Task goal ->
Nothing but an exact copy is asked for: the lines in the material below from the one with "The mutant changing heavy-chain arginine" through the one with "Light-chain lysine 92 to leucine, with", pictures excluded.

Material provided ->
+ + + +
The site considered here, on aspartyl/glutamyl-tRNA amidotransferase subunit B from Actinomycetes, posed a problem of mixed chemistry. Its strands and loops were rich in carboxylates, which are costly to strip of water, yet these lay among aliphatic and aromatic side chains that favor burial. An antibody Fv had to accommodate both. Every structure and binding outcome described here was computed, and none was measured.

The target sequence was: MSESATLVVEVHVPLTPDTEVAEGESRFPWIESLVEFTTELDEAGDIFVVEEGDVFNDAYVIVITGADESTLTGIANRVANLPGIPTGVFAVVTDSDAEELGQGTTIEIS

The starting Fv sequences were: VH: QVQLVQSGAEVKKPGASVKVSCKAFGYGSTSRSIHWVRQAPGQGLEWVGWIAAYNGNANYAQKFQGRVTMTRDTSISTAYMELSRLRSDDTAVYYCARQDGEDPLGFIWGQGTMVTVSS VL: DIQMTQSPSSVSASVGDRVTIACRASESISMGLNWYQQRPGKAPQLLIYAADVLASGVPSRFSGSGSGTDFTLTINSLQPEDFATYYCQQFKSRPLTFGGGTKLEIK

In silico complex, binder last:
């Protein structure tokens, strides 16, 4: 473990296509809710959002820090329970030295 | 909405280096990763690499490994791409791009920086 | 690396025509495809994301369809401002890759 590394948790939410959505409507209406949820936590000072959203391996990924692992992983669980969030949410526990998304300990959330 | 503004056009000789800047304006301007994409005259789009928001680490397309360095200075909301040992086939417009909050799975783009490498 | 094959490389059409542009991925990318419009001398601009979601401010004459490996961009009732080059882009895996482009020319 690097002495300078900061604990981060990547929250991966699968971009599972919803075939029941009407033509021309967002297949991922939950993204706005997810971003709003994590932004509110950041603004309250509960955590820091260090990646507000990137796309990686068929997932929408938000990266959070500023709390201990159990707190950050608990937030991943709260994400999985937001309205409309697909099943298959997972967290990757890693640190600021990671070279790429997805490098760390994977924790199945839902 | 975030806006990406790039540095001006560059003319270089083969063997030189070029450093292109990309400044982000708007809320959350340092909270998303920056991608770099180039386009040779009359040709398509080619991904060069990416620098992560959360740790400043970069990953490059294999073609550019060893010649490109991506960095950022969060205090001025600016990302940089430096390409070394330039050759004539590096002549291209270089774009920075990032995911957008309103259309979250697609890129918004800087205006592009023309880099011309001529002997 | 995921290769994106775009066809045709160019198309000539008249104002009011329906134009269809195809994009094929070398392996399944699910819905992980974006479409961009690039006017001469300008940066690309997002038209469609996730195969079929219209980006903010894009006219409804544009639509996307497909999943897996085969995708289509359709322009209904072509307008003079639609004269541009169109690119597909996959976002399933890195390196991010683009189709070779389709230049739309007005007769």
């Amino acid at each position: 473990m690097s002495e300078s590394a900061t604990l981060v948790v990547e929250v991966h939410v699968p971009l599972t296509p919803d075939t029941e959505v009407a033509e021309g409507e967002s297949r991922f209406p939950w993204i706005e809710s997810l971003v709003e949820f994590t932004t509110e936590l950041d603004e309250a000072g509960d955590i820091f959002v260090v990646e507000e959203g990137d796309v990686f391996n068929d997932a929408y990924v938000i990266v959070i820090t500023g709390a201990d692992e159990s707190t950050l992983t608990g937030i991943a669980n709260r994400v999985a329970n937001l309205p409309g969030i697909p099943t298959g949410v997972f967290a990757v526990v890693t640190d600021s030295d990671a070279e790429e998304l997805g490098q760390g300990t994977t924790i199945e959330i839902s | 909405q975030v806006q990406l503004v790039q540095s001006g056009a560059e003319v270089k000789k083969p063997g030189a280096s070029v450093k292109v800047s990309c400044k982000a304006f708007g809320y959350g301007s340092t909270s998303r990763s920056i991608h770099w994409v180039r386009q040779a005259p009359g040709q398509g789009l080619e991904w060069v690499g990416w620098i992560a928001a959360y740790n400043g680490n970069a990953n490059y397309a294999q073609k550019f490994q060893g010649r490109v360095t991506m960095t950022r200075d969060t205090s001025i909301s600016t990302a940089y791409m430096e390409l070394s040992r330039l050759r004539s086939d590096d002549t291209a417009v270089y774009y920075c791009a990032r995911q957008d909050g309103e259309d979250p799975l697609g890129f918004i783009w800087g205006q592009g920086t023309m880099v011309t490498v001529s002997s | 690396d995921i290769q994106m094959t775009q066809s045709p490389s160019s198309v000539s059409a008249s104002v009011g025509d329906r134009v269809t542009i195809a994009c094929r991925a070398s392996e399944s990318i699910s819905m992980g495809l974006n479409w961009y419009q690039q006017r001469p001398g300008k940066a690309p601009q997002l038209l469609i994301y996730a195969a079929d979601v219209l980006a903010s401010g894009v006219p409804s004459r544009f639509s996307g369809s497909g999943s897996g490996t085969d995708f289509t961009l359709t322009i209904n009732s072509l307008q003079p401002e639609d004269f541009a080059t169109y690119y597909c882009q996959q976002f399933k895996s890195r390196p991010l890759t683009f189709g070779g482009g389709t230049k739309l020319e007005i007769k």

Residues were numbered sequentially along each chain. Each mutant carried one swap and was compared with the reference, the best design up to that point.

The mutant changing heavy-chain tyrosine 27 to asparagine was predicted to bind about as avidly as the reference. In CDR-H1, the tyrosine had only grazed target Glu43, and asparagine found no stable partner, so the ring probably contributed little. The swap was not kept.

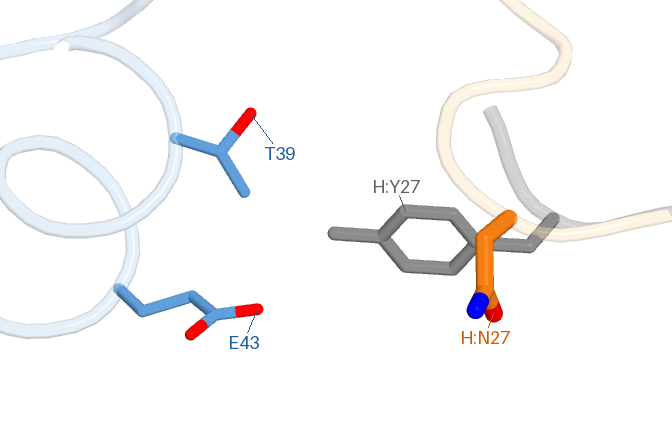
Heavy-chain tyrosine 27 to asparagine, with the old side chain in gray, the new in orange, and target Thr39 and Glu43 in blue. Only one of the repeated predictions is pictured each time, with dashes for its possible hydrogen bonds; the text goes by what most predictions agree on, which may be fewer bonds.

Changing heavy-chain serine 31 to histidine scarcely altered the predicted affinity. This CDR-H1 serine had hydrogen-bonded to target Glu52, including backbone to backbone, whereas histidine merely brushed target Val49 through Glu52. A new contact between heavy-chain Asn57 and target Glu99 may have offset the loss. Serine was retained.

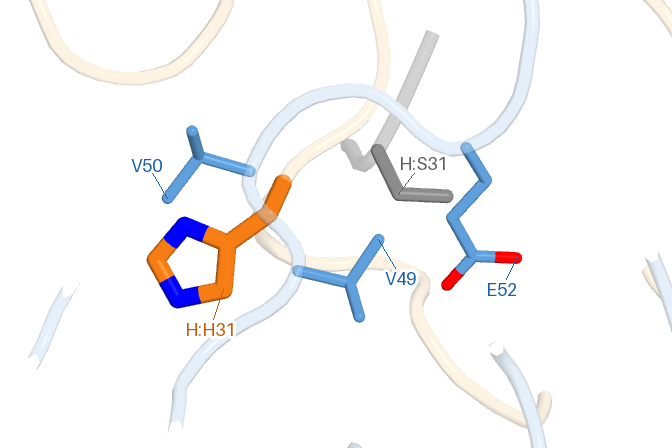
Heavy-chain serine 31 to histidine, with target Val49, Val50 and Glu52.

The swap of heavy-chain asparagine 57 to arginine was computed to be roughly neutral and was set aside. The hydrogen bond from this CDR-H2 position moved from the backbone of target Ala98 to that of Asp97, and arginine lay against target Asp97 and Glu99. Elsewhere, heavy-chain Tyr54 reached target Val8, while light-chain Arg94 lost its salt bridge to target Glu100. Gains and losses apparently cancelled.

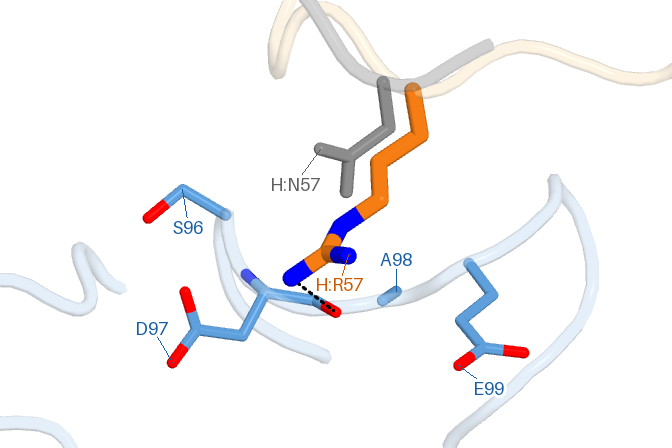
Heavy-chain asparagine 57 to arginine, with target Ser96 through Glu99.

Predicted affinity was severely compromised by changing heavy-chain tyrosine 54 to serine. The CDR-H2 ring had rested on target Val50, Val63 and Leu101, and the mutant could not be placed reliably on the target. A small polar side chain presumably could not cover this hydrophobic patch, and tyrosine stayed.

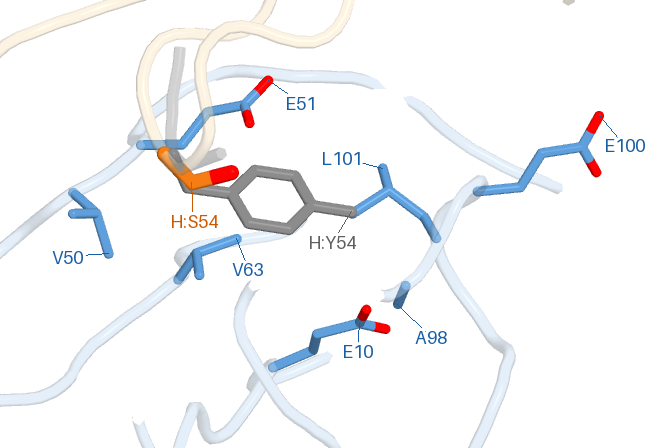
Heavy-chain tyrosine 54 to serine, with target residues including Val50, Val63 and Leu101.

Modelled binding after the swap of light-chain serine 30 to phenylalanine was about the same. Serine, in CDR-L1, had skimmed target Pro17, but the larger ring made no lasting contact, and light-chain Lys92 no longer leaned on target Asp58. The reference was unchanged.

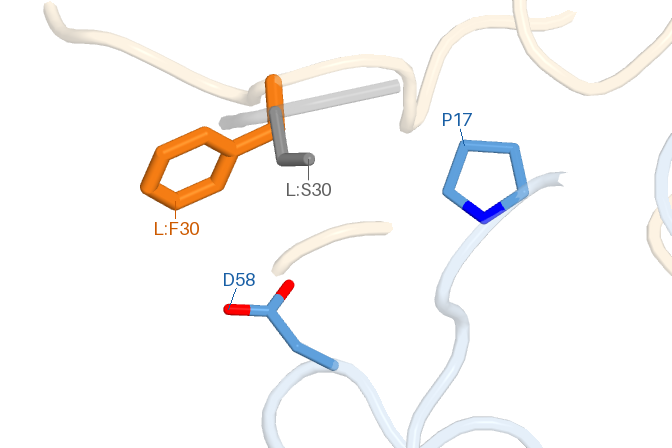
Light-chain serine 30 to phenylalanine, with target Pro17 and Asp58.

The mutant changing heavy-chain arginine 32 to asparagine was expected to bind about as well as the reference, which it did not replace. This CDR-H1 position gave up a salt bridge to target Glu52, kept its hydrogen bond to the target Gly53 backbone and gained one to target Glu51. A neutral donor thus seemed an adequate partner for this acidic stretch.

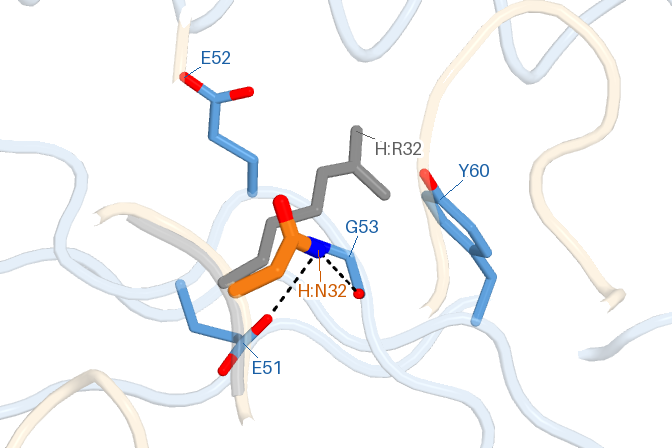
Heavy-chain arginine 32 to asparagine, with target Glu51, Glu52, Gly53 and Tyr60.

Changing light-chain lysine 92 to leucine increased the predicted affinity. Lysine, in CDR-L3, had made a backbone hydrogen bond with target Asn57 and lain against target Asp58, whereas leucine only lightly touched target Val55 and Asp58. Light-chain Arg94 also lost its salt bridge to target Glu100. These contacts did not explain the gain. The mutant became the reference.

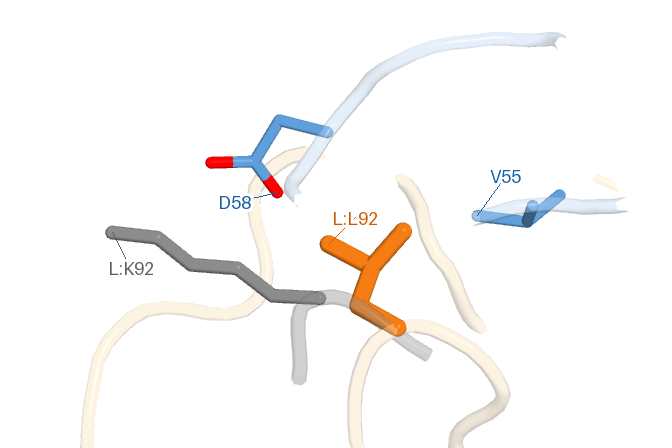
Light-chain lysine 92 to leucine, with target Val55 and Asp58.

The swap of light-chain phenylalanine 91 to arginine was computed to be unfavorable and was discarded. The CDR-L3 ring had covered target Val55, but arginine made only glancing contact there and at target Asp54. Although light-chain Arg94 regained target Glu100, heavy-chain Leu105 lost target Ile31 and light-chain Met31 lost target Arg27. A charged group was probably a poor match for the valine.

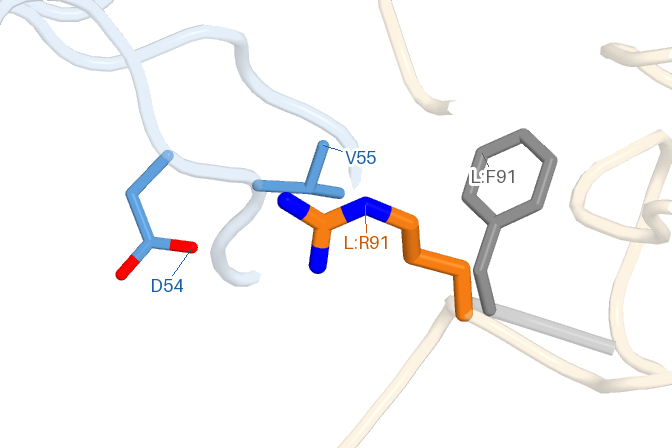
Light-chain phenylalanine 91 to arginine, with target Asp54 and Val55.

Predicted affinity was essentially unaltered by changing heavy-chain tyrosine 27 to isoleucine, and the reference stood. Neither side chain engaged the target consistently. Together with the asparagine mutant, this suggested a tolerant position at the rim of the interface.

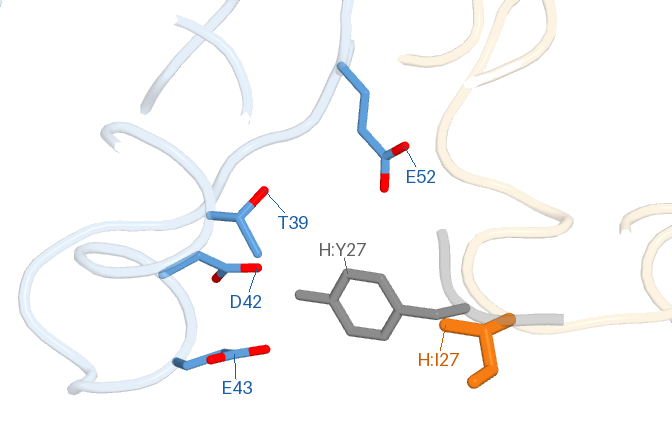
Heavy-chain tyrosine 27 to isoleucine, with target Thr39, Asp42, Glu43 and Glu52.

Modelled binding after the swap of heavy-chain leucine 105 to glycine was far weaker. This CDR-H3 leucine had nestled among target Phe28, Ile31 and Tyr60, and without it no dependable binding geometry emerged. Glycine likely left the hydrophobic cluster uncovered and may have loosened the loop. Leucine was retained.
+ + + +
Response to the task ->
The mutant changing heavy-chain arginine 32 to asparagine was expected to bind about as well as the reference, which it did not replace. This CDR-H1 position gave up a salt bridge to target Glu52, kept its hydrogen bond to the target Gly53 backbone and gained one to target Glu51. A neutral donor thus seemed an adequate partner for this acidic stretch.

Heavy-chain arginine 32 to asparagine, with target Glu51, Glu52, Gly53 and Tyr60.

Changing light-chain lysine 92 to leucine increased the predicted affinity. Lysine, in CDR-L3, had made a backbone hydrogen bond with target Asn57 and lain against target Asp58, whereas leucine only lightly touched target Val55 and Asp58. Light-chain Arg94 also lost its salt bridge to target Glu100. These contacts did not explain the gain. The mutant became the reference.

Light-chain lysine 92 to leucine, with target Val55 and Asp58.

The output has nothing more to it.